From the records that follow, return exactly the lines beginning at the one that contains "## 2. VH G29→R + VL S31→A" and ending at the one that contains "The VH Y31→G", pictures left out.

─── Dataset extract

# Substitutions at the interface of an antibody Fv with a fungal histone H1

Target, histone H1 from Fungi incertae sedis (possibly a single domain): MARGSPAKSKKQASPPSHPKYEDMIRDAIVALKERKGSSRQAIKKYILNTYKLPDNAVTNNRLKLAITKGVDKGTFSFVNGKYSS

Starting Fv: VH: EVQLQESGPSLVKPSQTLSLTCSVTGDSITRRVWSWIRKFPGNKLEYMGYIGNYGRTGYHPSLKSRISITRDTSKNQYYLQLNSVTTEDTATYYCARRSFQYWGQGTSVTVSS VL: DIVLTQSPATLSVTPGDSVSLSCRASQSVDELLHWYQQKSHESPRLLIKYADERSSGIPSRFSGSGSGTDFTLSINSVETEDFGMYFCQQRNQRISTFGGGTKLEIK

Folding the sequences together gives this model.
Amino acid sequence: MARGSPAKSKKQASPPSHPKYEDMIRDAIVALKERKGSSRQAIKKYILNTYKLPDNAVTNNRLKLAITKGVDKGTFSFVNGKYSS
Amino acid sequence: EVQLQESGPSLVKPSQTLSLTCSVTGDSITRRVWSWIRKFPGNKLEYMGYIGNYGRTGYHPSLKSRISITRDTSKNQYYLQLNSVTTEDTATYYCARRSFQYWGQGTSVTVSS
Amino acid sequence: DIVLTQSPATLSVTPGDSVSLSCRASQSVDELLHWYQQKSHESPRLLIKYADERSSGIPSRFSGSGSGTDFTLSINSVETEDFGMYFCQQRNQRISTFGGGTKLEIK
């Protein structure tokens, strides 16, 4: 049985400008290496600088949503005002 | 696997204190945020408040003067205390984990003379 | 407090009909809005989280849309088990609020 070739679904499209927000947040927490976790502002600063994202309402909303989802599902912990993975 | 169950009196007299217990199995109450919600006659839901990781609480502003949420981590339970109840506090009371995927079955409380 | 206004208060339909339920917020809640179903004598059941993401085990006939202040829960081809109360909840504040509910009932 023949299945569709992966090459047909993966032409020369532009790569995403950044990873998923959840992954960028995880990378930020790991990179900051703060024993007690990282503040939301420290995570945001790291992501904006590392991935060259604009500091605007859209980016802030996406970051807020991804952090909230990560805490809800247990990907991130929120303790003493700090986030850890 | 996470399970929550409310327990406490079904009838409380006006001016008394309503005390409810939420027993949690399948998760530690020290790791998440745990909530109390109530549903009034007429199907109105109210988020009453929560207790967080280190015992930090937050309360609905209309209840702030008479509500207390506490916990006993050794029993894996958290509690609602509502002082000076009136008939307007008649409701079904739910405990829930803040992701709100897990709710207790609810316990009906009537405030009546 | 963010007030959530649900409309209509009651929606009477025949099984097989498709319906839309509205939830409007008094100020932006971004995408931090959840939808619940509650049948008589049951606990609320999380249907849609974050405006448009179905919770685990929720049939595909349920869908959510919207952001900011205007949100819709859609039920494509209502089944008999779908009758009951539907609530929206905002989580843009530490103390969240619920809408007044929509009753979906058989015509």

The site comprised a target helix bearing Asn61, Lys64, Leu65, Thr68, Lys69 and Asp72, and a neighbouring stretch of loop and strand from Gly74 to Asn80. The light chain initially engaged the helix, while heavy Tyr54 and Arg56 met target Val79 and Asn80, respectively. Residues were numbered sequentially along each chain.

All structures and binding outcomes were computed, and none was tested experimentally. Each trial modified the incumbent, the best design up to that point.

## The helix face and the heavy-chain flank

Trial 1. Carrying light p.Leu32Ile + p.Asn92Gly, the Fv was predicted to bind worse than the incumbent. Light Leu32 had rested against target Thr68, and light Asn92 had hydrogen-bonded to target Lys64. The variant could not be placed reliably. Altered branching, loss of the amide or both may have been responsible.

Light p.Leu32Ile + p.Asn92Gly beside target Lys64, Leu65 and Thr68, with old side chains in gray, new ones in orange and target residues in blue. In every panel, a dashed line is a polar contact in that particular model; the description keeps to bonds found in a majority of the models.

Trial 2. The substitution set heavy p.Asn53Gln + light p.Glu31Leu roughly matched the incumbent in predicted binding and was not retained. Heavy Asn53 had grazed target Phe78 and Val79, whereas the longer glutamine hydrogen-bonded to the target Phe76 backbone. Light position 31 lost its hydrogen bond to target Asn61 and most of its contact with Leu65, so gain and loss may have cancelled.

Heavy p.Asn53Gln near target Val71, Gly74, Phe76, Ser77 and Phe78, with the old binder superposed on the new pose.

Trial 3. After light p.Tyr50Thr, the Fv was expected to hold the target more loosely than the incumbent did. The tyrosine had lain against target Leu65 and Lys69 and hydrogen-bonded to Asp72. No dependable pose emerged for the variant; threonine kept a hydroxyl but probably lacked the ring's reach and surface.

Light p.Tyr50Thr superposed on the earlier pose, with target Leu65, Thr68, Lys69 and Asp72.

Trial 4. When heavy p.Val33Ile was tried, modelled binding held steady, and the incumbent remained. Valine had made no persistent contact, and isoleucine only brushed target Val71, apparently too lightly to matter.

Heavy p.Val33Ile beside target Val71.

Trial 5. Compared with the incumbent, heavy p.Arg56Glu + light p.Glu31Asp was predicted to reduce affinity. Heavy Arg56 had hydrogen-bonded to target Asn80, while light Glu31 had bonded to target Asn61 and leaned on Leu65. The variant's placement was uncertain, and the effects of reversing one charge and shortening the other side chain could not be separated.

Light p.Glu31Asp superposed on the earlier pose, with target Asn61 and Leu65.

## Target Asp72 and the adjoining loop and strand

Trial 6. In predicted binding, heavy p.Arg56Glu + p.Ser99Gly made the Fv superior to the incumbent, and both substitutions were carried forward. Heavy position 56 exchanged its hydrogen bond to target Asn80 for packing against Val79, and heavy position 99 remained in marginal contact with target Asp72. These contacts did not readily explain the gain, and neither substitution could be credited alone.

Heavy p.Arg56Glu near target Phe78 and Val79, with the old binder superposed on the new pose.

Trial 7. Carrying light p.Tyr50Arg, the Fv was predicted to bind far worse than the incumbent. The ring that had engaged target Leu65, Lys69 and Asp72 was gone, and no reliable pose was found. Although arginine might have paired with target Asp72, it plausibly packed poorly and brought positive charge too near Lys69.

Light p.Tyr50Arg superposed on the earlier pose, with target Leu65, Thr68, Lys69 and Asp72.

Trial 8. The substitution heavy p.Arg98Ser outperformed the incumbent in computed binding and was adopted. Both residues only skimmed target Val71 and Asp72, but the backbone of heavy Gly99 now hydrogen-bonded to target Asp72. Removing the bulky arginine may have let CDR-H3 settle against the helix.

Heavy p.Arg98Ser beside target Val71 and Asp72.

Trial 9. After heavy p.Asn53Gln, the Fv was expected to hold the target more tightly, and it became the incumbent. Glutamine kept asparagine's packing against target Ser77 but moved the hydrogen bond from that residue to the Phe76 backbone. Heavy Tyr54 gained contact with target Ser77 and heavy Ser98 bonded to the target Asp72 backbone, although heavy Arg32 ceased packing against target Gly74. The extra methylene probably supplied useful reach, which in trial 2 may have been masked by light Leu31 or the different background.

──────
─── Dataset extract

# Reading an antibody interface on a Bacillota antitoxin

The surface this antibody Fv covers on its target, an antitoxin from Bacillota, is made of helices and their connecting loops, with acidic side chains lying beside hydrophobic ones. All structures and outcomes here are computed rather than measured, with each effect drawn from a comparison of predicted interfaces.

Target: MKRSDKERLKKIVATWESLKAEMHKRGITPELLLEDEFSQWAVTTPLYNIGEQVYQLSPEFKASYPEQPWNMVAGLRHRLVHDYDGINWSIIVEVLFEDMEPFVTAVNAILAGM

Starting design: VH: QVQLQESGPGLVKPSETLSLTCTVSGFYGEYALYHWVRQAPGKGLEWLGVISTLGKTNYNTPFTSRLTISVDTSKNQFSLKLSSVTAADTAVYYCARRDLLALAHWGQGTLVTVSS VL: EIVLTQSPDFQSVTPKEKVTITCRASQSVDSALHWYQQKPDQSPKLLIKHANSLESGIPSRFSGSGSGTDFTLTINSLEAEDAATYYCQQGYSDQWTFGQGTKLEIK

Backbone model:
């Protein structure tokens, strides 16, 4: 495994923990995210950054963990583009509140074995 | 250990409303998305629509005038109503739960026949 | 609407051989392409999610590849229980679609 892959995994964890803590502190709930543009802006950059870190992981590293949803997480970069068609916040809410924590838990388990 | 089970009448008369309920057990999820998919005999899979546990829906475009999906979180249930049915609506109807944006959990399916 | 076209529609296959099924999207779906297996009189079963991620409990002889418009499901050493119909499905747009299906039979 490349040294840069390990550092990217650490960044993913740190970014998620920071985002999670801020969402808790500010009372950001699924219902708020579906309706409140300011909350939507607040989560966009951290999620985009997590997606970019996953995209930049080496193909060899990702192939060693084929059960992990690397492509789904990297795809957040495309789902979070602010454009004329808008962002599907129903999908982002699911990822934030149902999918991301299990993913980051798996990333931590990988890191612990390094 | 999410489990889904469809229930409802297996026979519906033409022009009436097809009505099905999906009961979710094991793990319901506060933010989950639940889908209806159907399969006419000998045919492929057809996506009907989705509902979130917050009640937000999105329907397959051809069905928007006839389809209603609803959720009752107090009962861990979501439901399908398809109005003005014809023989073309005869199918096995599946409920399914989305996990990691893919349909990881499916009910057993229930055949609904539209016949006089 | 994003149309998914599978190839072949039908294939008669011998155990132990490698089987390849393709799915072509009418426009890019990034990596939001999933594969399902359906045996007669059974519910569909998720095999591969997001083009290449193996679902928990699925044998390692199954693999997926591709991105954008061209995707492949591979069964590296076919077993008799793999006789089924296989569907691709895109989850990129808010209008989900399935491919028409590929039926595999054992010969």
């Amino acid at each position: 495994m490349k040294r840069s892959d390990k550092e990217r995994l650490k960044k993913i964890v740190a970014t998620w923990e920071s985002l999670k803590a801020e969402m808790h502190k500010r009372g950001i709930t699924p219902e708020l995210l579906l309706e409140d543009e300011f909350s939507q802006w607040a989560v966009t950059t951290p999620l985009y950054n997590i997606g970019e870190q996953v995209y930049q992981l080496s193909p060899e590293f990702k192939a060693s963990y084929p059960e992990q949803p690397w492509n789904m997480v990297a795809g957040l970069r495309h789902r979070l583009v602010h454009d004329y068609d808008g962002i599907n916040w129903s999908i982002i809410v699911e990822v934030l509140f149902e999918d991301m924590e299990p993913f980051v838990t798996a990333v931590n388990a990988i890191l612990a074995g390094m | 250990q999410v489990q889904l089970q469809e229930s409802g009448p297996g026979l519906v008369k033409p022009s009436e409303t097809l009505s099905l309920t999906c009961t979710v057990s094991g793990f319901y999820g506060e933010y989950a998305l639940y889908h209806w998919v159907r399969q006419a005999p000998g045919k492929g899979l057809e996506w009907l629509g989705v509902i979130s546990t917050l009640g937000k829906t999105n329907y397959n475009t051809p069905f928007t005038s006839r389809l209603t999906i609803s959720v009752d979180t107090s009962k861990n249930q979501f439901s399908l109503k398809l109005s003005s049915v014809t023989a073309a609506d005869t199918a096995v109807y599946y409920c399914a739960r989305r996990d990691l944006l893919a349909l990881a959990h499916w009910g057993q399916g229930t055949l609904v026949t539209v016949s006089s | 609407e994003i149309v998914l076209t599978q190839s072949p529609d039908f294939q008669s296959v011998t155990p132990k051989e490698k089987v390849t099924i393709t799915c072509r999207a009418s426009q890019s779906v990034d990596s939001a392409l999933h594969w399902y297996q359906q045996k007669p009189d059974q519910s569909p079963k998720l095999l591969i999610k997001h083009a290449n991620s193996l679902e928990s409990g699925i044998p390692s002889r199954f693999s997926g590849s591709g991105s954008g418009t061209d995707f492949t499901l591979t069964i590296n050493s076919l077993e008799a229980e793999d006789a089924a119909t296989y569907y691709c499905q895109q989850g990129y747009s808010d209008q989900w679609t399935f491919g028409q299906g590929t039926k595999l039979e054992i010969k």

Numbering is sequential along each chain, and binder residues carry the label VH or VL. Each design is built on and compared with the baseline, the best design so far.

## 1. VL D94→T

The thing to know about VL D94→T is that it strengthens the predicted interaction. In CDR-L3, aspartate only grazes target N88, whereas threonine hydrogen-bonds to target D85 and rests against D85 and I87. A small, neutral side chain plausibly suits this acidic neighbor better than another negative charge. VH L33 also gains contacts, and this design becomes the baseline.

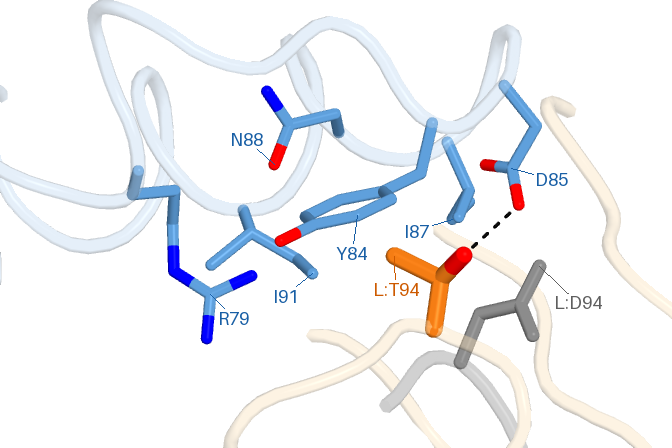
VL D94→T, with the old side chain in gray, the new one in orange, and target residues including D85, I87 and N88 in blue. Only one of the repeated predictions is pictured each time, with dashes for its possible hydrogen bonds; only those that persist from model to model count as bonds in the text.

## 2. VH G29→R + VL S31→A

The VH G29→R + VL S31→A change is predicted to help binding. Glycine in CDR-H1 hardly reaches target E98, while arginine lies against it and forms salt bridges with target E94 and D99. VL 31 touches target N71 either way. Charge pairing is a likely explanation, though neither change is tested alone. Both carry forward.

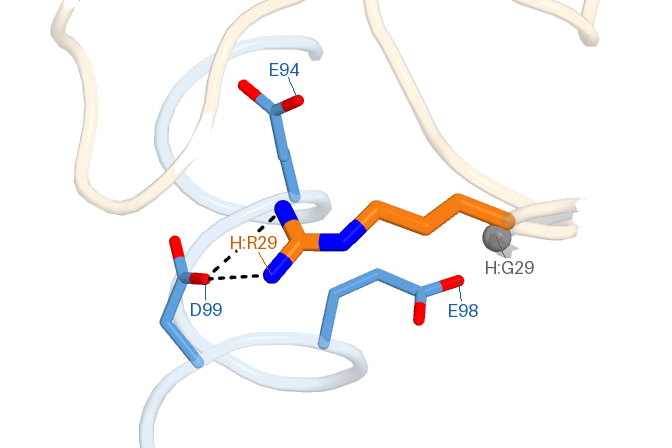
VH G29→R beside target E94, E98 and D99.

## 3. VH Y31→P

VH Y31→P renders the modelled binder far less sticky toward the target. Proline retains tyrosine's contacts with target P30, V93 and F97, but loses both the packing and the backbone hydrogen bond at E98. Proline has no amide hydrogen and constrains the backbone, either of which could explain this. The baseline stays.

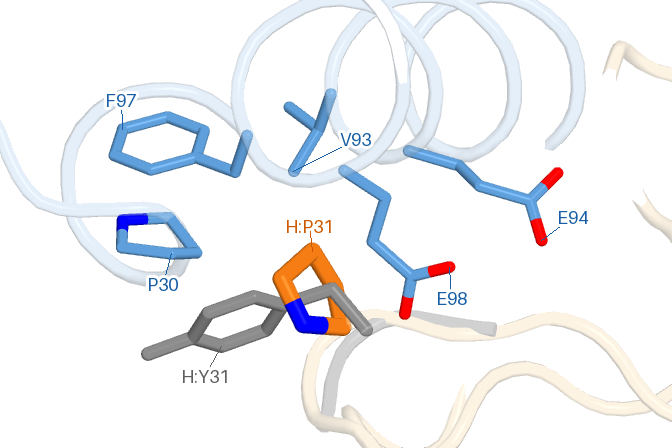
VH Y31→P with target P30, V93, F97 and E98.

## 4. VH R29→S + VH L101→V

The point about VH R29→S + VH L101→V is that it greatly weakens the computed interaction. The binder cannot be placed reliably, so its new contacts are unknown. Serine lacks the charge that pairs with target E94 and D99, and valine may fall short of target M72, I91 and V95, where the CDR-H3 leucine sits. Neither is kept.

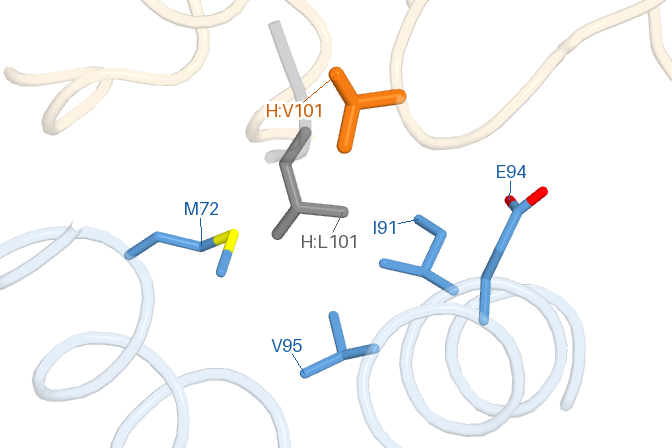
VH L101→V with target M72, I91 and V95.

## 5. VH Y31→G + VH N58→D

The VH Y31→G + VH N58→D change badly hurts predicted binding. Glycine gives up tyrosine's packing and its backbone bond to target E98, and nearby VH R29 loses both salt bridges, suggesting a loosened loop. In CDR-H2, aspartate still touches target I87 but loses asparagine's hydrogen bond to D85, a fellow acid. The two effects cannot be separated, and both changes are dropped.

──────

Response box:
## 2. VH G29→R + VL S31→A

The VH G29→R + VL S31→A change is predicted to help binding. Glycine in CDR-H1 hardly reaches target E98, while arginine lies against it and forms salt bridges with target E94 and D99. VL 31 touches target N71 either way. Charge pairing is a likely explanation, though neither change is tested alone. Both carry forward.

VH G29→R beside target E94, E98 and D99.

## 3. VH Y31→P

VH Y31→P renders the modelled binder far less sticky toward the target. Proline retains tyrosine's contacts with target P30, V93 and F97, but loses both the packing and the backbone hydrogen bond at E98. Proline has no amide hydrogen and constrains the backbone, either of which could explain this. The baseline stays.

VH Y31→P with target P30, V93, F97 and E98.

## 4. VH R29→S + VH L101→V

The point about VH R29→S + VH L101→V is that it greatly weakens the computed interaction. The binder cannot be placed reliably, so its new contacts are unknown. Serine lacks the charge that pairs with target E94 and D99, and valine may fall short of target M72, I91 and V95, where the CDR-H3 leucine sits. Neither is kept.

VH L101→V with target M72, I91 and V95.

## 5. VH Y31→G + VH N58→D

The VH Y31→G + VH N58→D change badly hurts predicted binding. Glycine gives up tyrosine's packing and its backbone bond to target E98, and nearby VH R29 loses both salt bridges, suggesting a loosened loop. In CDR-H2, aspartate still touches target I87 but loses asparagine's hydrogen bond to D85, a fellow acid. The two effects cannot be separated, and both changes are dropped.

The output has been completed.